In an action seeking review of a decision of the Workers’ Compensation Appeals Board regarding the medical necessity of proposed treatment requested by an employee of the California Highway Patrol (CHP), involving Labor Code Section 4610.6, which created a new procedure–independent medical review (IMR)–that an injured worker may use to challenge an employer’s timely denial, delay or modification of a request for authorization of proposed medical treatment, the Board’s decision is reversed where the 30-day time limit in section 4610.6(d), is directory and, accordingly, an untimely IMR determination is valid and binding upon the parties as the final determination of the director.
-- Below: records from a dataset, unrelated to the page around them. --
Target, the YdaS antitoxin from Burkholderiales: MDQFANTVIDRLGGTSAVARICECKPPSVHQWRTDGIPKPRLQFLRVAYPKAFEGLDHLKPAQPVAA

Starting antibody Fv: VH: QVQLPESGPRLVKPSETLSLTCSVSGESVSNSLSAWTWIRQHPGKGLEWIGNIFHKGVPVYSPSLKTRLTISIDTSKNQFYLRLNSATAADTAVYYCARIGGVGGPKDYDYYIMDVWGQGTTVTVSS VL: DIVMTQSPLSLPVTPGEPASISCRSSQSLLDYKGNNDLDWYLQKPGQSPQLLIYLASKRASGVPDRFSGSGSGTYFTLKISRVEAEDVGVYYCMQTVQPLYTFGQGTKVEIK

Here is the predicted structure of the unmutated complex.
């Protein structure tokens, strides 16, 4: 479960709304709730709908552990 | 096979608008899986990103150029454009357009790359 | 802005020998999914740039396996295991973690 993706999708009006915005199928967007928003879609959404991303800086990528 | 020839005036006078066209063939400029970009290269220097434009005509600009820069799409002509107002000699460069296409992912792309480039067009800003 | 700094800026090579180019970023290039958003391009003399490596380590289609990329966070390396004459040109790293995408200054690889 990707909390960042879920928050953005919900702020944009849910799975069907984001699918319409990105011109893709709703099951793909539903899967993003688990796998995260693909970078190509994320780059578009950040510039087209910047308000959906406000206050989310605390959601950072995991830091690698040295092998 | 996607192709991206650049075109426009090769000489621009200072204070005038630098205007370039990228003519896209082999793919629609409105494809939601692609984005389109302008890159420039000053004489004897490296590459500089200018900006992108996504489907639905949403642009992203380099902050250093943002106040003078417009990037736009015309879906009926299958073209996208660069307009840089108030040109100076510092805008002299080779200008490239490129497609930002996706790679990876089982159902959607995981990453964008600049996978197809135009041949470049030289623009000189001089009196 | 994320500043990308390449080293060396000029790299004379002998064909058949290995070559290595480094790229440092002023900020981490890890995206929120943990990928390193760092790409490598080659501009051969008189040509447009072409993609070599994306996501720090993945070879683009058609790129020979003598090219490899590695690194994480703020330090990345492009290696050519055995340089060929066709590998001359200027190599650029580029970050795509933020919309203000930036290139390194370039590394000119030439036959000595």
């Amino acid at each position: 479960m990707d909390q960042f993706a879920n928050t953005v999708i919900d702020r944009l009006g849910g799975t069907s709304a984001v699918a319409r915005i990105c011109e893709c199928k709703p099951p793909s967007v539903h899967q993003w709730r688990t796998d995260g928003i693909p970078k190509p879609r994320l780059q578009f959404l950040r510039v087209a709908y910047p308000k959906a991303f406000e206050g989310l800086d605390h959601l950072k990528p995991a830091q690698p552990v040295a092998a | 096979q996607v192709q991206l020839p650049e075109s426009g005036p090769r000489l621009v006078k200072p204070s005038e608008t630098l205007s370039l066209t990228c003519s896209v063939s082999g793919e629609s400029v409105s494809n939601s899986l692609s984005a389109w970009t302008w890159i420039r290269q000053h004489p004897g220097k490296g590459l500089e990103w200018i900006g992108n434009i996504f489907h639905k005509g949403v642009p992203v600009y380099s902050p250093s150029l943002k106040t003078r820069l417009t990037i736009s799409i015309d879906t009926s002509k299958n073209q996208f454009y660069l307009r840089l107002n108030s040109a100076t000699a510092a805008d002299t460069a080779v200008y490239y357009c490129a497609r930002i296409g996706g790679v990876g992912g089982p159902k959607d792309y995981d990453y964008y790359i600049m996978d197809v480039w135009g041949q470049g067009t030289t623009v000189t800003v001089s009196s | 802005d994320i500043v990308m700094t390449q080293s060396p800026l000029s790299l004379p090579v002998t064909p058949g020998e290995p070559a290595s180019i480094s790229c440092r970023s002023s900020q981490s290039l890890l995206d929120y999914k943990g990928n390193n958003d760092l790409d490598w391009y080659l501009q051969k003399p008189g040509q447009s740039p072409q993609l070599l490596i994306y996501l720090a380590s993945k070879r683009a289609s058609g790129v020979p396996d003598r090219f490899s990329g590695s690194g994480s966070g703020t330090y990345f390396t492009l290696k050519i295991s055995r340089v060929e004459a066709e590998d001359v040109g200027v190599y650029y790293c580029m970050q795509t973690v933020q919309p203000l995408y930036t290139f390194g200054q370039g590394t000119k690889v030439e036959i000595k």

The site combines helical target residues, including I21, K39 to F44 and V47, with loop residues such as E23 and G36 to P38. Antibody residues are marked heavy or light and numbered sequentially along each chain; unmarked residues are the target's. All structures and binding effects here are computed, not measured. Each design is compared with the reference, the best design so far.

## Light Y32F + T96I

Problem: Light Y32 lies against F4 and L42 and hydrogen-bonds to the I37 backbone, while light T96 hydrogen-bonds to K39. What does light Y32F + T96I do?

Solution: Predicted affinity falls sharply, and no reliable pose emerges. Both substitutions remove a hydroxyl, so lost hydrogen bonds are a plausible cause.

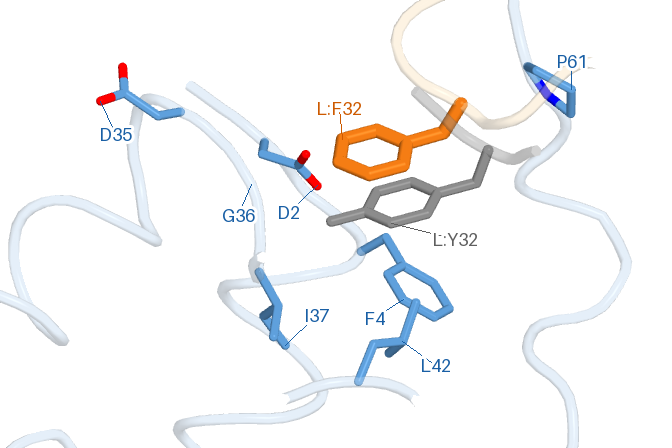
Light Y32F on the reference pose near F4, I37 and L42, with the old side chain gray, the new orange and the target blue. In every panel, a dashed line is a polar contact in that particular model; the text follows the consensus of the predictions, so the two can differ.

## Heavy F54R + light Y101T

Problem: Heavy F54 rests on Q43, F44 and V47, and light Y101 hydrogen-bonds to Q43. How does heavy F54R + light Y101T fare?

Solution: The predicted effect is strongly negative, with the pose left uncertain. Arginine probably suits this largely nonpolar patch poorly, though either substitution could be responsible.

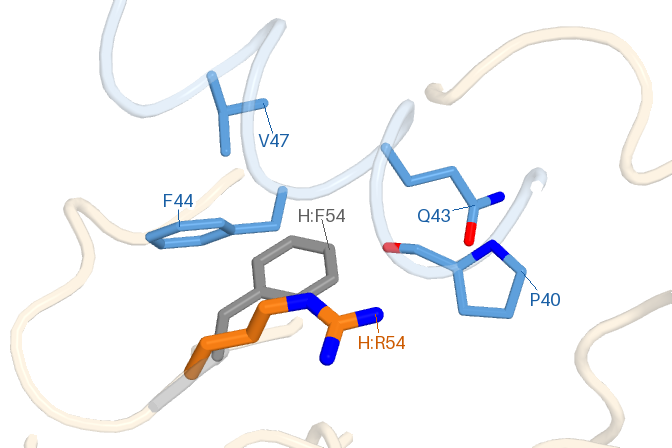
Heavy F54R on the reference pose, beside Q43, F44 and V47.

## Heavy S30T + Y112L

[05/11] SSA Terminals and Homeport Ins. Co. v. Carrion

In an action brought by a claimant seeking disability benefits under the Longshore and Harbor Workers’ Compensation Act, an employer/insurer’s petition for review of a decision by the Benefits Review Board is denied where: 1) the claimant timely filed his claim against his employer; 2) claimant’s knee injury was a permanent, rather than a temporary, disability; and 3) the doctrines of exhaustion and waiver were inapplicable because claimant presented his claim of permanent disability well before the conclusion of the administrative process and neither the employer nor the agency was blindsided by the argument.

[05/02] Matthews v. Liberty Assignment Corp.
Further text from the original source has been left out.